American television journalist

Kelly Wright is the Senior White House Correspondent at the Christian Broadcasting Network, having left his position in February 2025 as host and executive producer of America's Hope with Kelly Wright under New Tang Dynasty Television. Formerly with Fox News, he was the co-anchor of America's News Headquarters on Saturday, and was based in the network’s Washington, D.C., bureau. He was a co-host of Fox and Friends Weekend from July 2006 to January 2008.

Most recently, Wright reported from Tampa, Florida, on the Terri Schiavo story. In 2004 Wright spent nearly three months reporting on the developments in Iraq. He was among the first reporters to cover the Abu Ghraib prison scandal and the subsequent court martial cases held in Baghdad. Wright also spent time embedded with U.S. and British troops, reporting on the military’s humanitarian efforts in Baghdad, Basrah, and Mosul. Wright also provided coverage on U.S. forces training Iraqi security forces. Additionally, he reported on the historic U.S. handover of sovereignty to Iraq. Beyond Iraq, Wright extensively covered the 2004 presidential election, including the Democratic presidential race, the New Hampshire primary, and the South Carolina primary. In October 2003, Wright reported live from the Congressional Black Caucus/FNC Democratic presidential candidate debate in Detroit.

Before joining Fox News Channel, Wright worked as an anchor/reporter at WAVY-TV/WVBT-TV in Norfolk, VA, co-anchoring the Fox affiliate's first primetime newscast (produced by WAVY) from 1998 until 2003. During his tenure there, he covered a wide range of stories, including a historical event in Benin, West Africa, where African presidents Mathieu Kérékou of Benin, Jerry Rawlings of Ghana, and representatives from the United States, England, France and the Dominican Republic apologized for their role in slavery.

Previously, Wright served as a weekend news anchor and reporter for WRAL-TV in Raleigh, N.C. Wright secured numerous rare interviews, including a 1996 exclusive interview with O. J. Simpson following the criminal court trial.

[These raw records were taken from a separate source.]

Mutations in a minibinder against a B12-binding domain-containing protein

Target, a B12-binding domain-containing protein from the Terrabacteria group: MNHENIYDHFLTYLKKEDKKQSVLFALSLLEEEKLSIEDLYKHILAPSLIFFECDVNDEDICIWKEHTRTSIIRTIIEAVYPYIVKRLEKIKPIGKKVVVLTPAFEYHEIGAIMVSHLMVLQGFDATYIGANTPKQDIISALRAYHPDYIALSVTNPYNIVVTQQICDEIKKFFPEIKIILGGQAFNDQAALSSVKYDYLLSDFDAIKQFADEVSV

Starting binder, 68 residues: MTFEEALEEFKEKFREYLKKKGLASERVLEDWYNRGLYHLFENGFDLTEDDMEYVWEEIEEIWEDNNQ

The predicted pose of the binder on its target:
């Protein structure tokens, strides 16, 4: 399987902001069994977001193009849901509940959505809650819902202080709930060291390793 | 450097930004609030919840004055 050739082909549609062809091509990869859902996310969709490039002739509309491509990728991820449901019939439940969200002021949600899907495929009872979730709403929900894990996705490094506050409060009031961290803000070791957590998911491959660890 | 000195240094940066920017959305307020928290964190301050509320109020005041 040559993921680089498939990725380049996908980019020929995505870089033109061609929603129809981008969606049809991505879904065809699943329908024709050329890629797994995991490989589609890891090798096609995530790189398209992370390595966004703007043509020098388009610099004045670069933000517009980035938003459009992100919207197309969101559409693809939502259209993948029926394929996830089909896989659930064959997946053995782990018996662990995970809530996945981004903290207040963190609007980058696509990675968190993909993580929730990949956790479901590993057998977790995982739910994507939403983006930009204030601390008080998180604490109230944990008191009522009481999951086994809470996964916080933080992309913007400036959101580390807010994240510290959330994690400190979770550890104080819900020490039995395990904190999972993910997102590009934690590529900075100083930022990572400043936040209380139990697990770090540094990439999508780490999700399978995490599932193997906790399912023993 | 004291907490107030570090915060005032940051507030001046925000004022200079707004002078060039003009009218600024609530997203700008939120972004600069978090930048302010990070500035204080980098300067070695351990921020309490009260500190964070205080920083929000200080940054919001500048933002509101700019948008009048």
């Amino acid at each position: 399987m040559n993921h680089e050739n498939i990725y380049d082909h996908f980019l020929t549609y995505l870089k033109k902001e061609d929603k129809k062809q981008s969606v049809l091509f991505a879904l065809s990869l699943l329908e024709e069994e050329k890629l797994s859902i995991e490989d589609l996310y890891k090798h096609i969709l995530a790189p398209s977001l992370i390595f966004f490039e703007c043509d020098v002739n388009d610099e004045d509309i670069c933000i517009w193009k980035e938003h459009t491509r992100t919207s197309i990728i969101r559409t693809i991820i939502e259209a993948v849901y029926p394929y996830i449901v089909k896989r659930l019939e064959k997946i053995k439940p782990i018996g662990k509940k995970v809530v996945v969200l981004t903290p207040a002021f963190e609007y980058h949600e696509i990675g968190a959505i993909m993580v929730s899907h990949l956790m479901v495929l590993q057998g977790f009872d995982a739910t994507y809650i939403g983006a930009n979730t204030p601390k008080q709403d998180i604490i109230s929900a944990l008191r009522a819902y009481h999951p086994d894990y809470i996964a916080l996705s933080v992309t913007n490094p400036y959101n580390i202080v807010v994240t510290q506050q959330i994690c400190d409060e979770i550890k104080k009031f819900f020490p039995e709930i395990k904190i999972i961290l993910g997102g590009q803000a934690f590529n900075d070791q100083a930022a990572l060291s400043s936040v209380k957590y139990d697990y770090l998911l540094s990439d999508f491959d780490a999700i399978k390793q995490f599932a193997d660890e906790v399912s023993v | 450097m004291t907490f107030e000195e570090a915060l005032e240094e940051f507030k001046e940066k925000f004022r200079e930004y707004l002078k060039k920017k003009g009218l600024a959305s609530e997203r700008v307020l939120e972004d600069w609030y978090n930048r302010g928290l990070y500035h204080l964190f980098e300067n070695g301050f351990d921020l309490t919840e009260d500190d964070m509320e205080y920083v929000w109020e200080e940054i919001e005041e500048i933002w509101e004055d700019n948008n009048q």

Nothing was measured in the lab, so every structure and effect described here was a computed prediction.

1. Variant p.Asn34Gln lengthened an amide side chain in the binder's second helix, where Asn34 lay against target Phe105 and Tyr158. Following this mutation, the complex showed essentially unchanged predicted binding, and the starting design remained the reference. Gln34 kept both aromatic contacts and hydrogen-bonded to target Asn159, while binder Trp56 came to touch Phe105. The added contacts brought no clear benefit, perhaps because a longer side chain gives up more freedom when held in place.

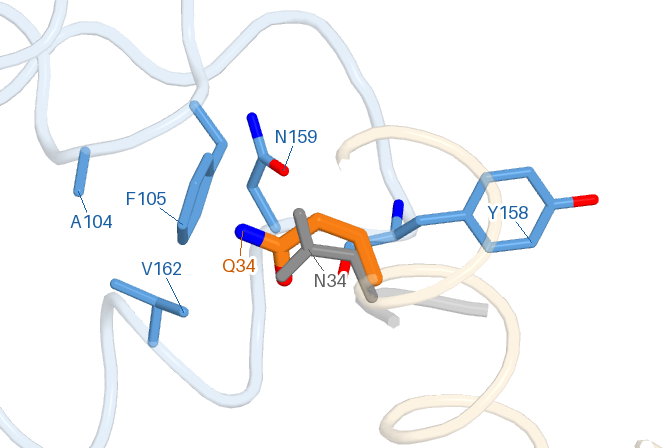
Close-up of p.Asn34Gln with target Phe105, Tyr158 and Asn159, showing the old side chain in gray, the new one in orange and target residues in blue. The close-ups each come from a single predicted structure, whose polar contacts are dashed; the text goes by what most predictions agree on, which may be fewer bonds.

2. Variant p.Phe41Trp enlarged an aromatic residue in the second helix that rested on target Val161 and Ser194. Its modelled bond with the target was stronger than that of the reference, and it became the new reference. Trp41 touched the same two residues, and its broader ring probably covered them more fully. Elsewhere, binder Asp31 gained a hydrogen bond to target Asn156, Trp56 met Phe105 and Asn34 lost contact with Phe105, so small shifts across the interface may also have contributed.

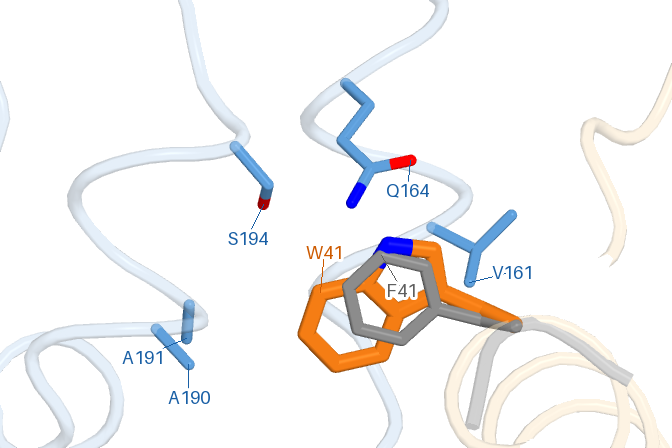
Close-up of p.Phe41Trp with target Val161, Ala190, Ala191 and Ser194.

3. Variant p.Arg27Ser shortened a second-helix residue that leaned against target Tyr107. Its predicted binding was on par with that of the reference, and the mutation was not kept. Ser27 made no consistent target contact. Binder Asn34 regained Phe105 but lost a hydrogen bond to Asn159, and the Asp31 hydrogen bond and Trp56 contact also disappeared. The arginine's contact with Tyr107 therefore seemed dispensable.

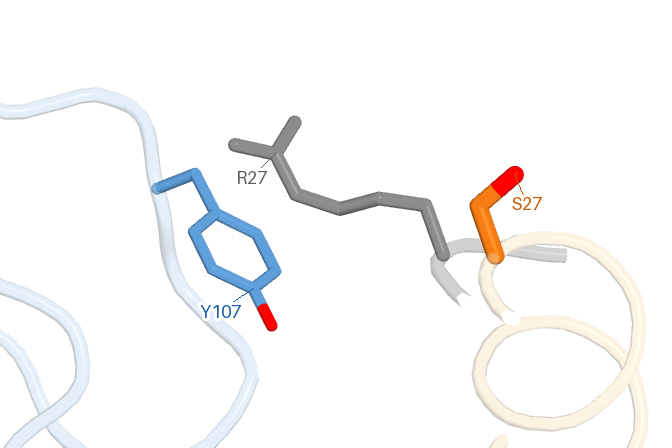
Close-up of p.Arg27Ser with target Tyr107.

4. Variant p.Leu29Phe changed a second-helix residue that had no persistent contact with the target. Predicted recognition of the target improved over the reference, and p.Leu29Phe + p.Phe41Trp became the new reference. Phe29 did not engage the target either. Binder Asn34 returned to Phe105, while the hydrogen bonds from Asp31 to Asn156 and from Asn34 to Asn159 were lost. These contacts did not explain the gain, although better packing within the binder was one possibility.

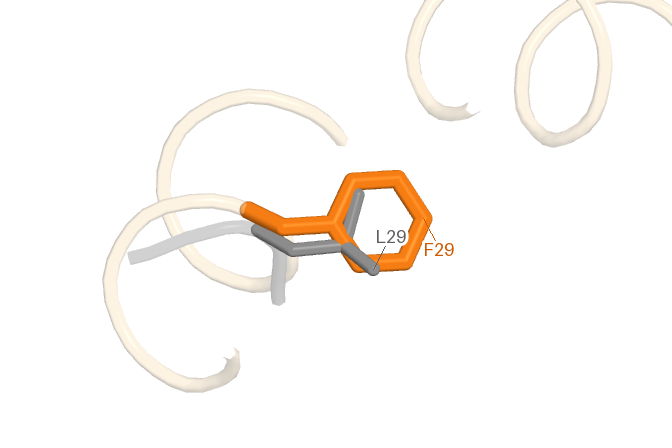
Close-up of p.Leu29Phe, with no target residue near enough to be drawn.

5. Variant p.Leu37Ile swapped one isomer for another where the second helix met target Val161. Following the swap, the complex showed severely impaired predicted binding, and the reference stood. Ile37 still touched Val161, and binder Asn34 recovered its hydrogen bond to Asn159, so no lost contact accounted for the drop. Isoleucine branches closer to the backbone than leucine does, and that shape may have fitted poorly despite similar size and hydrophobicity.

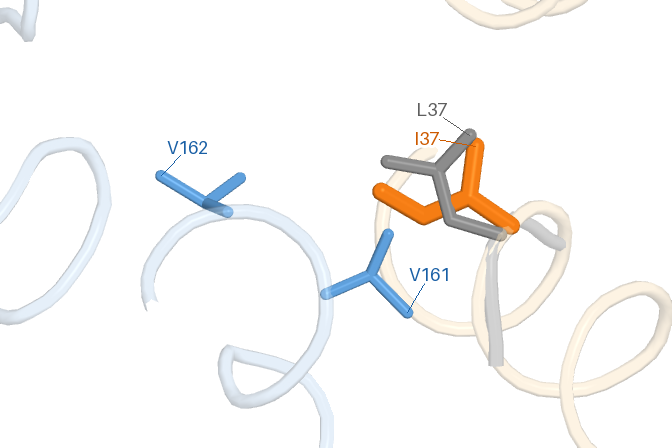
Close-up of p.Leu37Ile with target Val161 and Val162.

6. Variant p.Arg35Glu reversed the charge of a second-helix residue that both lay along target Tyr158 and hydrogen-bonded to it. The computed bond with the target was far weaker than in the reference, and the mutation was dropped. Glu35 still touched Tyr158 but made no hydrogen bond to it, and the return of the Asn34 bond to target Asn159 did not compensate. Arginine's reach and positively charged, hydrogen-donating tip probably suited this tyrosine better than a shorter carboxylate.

Wright has also served as a general assignment reporter for WWOR-TV in New York. He reported on numerous high-profile newsmakers and events for the station, including John Gotti, Amy Fisher, the Howard Beach and Bensonhurst murder trials, and the 1989 Central Park jogger rape case.

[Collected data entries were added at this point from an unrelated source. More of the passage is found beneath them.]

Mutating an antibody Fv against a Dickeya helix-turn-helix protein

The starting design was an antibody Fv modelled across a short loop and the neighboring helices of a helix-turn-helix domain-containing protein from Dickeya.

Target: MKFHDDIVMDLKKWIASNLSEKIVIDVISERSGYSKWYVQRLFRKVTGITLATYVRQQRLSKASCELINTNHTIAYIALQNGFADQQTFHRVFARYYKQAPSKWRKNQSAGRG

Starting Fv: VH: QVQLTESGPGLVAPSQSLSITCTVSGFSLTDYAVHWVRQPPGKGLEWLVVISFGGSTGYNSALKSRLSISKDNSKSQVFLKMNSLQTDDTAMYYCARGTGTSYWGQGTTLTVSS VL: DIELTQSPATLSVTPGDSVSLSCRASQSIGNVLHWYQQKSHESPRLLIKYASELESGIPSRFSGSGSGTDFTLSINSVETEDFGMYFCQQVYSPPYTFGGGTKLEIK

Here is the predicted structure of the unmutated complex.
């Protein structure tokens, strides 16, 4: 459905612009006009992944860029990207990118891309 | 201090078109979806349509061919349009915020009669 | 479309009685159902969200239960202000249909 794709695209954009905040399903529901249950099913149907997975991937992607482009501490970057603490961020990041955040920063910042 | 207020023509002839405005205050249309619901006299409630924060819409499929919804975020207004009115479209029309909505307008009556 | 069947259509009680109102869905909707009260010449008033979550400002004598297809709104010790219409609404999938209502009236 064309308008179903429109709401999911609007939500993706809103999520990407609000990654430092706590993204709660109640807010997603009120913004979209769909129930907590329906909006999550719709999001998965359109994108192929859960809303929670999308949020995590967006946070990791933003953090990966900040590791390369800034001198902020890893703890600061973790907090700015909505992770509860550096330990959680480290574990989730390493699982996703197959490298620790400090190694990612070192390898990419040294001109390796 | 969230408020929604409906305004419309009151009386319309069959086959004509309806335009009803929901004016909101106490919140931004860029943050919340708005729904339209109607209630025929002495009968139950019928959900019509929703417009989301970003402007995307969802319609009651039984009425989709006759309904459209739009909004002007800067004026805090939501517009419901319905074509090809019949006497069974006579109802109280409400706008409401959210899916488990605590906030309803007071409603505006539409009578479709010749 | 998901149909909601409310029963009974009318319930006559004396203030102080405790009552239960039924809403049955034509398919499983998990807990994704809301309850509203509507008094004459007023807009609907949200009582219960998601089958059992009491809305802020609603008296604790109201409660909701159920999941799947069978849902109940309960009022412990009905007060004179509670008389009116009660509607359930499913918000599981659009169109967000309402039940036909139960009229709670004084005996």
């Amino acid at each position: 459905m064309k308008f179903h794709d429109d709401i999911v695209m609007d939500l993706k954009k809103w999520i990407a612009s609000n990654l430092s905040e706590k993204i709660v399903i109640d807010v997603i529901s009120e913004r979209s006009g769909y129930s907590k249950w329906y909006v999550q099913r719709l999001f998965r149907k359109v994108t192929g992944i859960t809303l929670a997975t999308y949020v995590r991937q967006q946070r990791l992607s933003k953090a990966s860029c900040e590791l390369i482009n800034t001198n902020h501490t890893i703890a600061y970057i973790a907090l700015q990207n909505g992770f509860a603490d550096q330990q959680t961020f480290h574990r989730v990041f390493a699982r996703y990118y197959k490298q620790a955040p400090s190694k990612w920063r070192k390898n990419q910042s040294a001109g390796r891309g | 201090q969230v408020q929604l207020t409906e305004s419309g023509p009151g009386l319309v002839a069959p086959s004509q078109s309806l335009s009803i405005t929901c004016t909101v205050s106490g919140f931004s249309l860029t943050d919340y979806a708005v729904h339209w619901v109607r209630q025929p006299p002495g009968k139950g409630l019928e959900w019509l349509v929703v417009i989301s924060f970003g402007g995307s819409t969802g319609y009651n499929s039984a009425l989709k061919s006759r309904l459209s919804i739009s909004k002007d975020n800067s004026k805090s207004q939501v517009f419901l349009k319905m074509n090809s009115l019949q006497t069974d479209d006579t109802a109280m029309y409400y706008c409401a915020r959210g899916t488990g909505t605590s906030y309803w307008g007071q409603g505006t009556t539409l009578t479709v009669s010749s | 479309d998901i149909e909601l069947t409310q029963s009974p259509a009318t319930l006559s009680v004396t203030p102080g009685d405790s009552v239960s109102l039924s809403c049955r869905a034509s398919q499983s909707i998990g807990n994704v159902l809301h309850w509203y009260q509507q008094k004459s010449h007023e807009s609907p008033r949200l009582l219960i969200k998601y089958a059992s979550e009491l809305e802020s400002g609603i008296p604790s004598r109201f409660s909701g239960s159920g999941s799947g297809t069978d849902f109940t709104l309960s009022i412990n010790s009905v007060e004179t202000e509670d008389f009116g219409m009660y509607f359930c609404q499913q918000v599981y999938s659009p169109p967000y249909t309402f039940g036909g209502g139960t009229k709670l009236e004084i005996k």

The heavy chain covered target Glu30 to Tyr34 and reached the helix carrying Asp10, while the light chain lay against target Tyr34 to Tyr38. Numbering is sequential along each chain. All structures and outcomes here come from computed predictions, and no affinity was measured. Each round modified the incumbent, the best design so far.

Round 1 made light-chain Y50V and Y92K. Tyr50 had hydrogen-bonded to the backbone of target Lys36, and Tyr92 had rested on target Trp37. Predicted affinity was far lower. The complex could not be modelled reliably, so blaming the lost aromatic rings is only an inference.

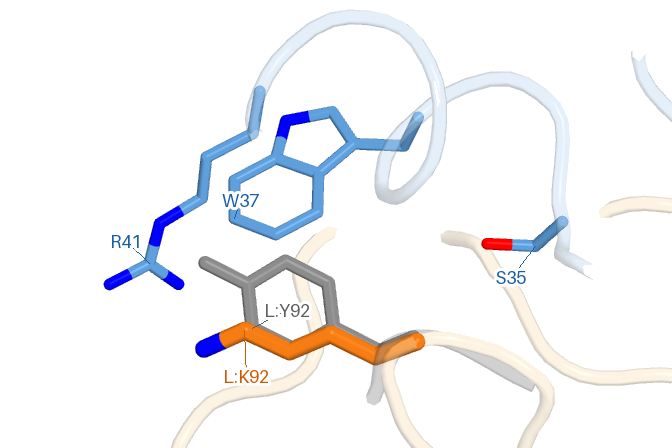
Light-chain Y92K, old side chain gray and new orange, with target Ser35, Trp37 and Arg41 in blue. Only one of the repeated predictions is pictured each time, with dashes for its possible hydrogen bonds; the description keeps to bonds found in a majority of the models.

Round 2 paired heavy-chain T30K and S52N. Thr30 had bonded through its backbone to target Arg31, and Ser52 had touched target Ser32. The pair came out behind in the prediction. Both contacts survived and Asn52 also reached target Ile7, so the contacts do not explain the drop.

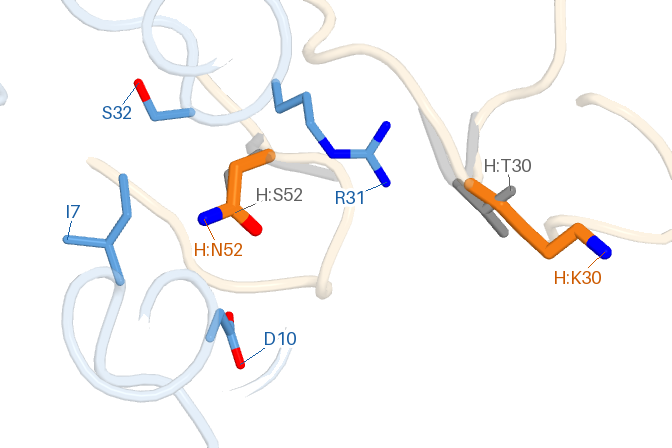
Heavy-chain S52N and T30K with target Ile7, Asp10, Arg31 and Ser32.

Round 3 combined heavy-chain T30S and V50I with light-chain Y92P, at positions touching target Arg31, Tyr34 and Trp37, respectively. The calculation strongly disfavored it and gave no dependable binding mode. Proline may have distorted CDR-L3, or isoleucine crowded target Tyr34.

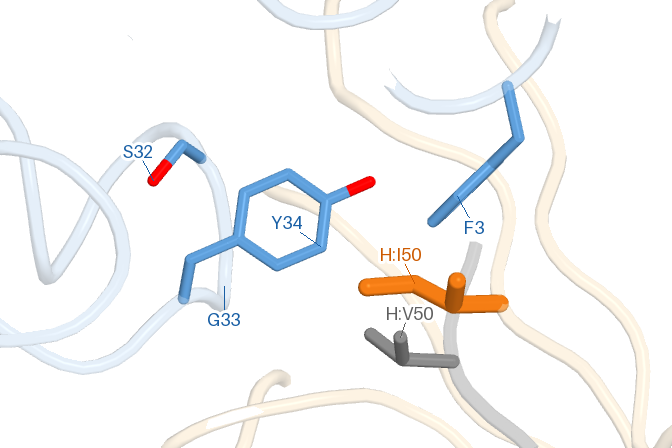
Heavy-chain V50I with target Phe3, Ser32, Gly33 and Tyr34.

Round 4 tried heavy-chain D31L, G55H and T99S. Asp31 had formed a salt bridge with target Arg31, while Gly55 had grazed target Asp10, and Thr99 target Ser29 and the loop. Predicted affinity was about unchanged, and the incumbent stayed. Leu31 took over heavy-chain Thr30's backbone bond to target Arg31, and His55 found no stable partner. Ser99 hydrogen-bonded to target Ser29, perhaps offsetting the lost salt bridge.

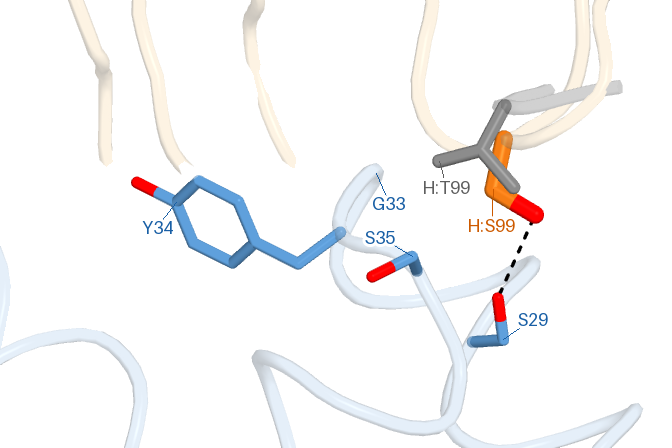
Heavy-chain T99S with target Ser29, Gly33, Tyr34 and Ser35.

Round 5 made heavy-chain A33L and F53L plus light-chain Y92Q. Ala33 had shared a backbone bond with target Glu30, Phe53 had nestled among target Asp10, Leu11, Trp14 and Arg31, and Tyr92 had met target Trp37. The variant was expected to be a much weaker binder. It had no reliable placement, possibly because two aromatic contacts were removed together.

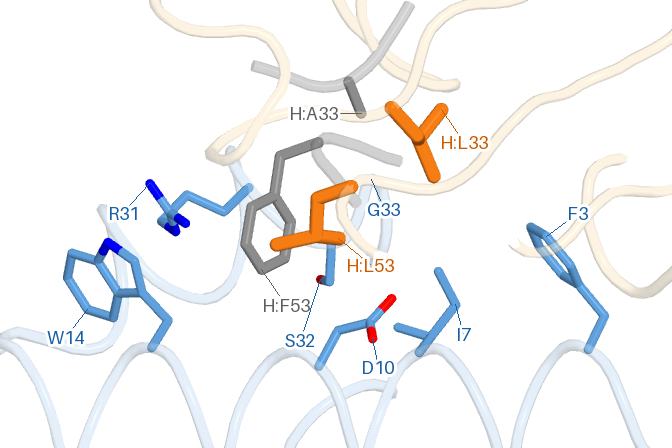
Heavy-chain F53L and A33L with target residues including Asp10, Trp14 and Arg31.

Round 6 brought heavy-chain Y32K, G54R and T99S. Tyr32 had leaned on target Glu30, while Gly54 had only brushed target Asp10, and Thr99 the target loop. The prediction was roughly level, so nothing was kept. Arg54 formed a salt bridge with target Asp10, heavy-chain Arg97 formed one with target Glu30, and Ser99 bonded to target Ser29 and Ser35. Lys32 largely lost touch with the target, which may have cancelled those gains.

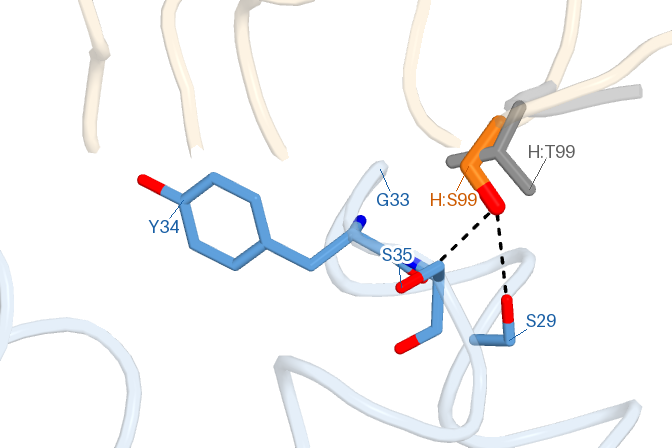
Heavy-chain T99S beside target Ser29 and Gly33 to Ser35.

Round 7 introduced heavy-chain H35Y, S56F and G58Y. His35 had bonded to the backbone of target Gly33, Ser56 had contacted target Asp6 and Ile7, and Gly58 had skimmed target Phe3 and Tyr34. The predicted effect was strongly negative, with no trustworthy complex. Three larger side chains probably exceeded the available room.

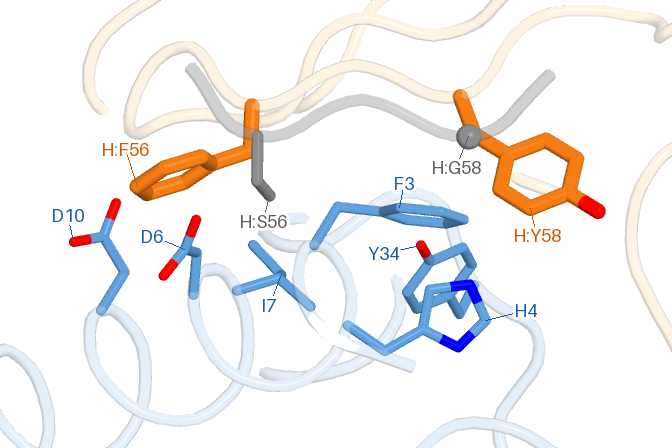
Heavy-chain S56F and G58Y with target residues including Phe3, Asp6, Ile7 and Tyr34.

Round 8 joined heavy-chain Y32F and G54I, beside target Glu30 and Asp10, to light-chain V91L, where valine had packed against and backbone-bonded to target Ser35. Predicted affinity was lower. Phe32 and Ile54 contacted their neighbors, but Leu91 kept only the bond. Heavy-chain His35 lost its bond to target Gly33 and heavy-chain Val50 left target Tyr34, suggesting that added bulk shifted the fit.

Wright began his journalism career in 1977 while serving in the United States Army.

Wright has received numerous awards for his reporting, including two local Emmy Awards for his developing, reporting and co-producing a documentary and news series on the transatlantic slave trade.

In 2017, Wright joined a lawsuit against Fox News for racial discrimination. Documents submitted to the court showed that Wright's annual salary while working at Fox was $400,000.

Wright also worked for the Black News Channel.